:: TRY IT ::
In the records below, repeat word for word only the lines starting at the one that contains "## Candidate 2: positions 57, 97 and 100" and ending at the one that contains "The binder was", pictures excluded.

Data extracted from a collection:
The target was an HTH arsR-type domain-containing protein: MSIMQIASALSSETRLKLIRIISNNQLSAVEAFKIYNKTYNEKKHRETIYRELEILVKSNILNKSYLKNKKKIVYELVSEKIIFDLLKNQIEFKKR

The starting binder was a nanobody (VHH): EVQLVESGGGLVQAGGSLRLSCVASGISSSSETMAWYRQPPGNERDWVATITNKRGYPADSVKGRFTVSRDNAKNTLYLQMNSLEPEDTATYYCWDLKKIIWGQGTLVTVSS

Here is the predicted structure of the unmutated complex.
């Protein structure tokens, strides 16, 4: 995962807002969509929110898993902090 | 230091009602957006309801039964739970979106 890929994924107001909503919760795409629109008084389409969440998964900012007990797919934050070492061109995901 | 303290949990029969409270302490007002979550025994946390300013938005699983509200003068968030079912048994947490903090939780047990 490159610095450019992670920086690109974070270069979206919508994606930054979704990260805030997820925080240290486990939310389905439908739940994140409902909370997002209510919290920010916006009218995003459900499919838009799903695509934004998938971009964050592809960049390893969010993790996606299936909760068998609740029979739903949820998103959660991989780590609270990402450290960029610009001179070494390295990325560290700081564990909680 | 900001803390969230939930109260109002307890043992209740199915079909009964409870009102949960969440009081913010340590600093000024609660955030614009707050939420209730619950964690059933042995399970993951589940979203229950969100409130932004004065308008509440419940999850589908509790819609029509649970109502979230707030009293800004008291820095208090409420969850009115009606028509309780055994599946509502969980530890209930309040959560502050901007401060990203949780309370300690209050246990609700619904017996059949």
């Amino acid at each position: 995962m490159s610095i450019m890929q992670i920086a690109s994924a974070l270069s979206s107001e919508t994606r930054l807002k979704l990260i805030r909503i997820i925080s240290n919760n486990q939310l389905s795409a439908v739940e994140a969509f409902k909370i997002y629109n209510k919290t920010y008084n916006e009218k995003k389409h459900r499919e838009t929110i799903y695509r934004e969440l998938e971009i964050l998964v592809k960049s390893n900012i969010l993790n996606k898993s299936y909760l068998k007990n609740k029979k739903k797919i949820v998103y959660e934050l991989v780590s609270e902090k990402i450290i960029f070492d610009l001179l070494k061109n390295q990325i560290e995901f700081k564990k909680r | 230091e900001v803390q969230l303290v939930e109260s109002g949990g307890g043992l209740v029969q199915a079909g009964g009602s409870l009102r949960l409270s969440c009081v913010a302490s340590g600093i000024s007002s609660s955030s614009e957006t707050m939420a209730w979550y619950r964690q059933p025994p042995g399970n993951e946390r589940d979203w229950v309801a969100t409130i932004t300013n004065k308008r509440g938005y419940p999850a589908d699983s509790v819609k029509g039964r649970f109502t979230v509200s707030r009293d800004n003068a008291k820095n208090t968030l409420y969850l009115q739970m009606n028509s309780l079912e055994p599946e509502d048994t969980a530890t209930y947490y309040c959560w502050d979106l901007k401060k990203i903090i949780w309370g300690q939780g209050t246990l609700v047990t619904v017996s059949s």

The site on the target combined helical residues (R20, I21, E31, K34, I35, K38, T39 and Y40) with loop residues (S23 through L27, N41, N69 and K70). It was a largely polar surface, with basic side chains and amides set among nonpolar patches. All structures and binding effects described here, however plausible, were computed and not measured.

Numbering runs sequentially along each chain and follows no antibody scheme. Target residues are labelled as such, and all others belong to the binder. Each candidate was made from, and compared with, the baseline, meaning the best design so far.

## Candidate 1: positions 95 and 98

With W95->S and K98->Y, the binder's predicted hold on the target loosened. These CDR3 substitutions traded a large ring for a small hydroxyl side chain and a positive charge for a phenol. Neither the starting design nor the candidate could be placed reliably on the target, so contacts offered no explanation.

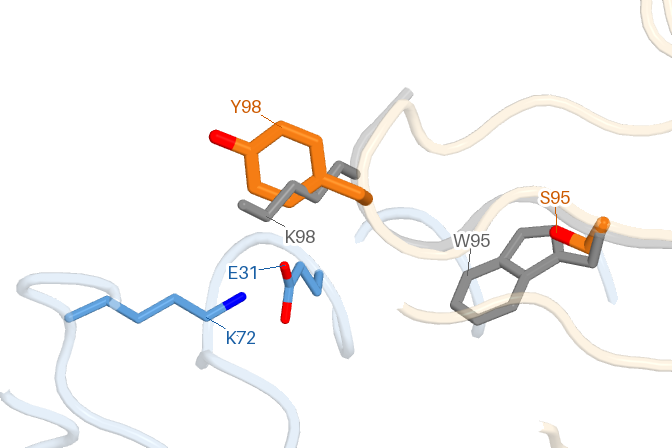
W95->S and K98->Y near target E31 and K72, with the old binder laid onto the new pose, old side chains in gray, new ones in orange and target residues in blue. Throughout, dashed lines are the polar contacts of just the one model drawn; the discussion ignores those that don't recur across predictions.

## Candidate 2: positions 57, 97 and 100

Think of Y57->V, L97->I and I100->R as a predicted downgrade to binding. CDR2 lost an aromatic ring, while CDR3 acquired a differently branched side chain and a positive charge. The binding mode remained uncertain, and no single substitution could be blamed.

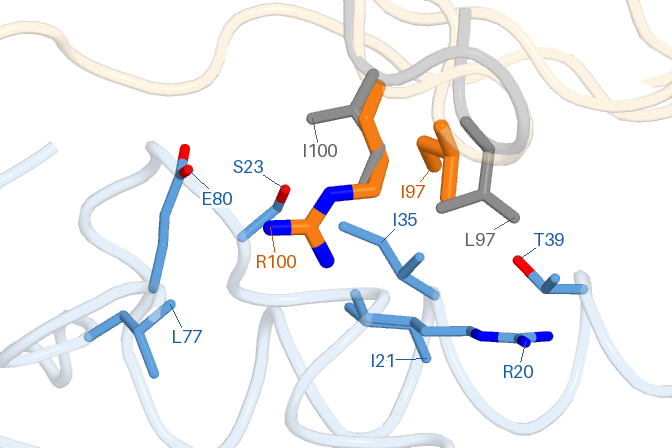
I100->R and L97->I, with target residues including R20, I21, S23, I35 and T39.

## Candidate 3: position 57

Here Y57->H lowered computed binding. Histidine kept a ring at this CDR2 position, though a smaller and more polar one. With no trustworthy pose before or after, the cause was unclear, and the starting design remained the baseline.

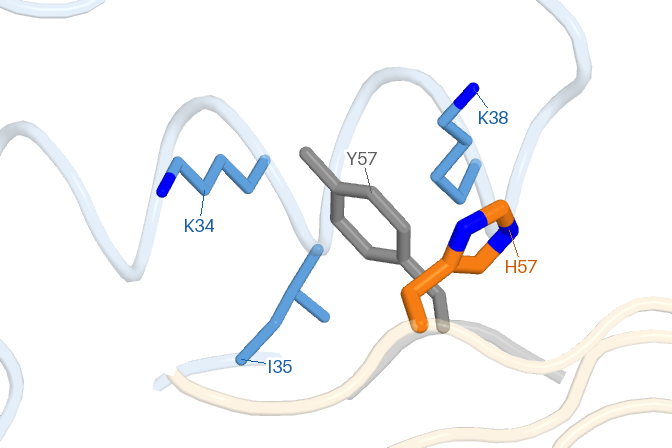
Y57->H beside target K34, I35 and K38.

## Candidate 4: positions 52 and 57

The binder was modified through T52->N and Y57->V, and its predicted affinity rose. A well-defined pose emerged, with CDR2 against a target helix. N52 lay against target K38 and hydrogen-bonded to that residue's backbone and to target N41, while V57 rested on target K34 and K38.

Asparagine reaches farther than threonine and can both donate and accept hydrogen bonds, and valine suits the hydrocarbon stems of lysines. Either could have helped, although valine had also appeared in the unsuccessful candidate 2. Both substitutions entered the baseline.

:: TASK RESULT ::
## Candidate 2: positions 57, 97 and 100

Think of Y57->V, L97->I and I100->R as a predicted downgrade to binding. CDR2 lost an aromatic ring, while CDR3 acquired a differently branched side chain and a positive charge. The binding mode remained uncertain, and no single substitution could be blamed.

I100->R and L97->I, with target residues including R20, I21, S23, I35 and T39.

## Candidate 3: position 57

Here Y57->H lowered computed binding. Histidine kept a ring at this CDR2 position, though a smaller and more polar one. With no trustworthy pose before or after, the cause was unclear, and the starting design remained the baseline.

Y57->H beside target K34, I35 and K38.

## Candidate 4: positions 52 and 57

The binder was modified through T52->N and Y57->V, and its predicted affinity rose. A well-defined pose emerged, with CDR2 against a target helix. N52 lay against target K38 and hydrogen-bonded to that residue's backbone and to target N41, while V57 rested on target K34 and K38.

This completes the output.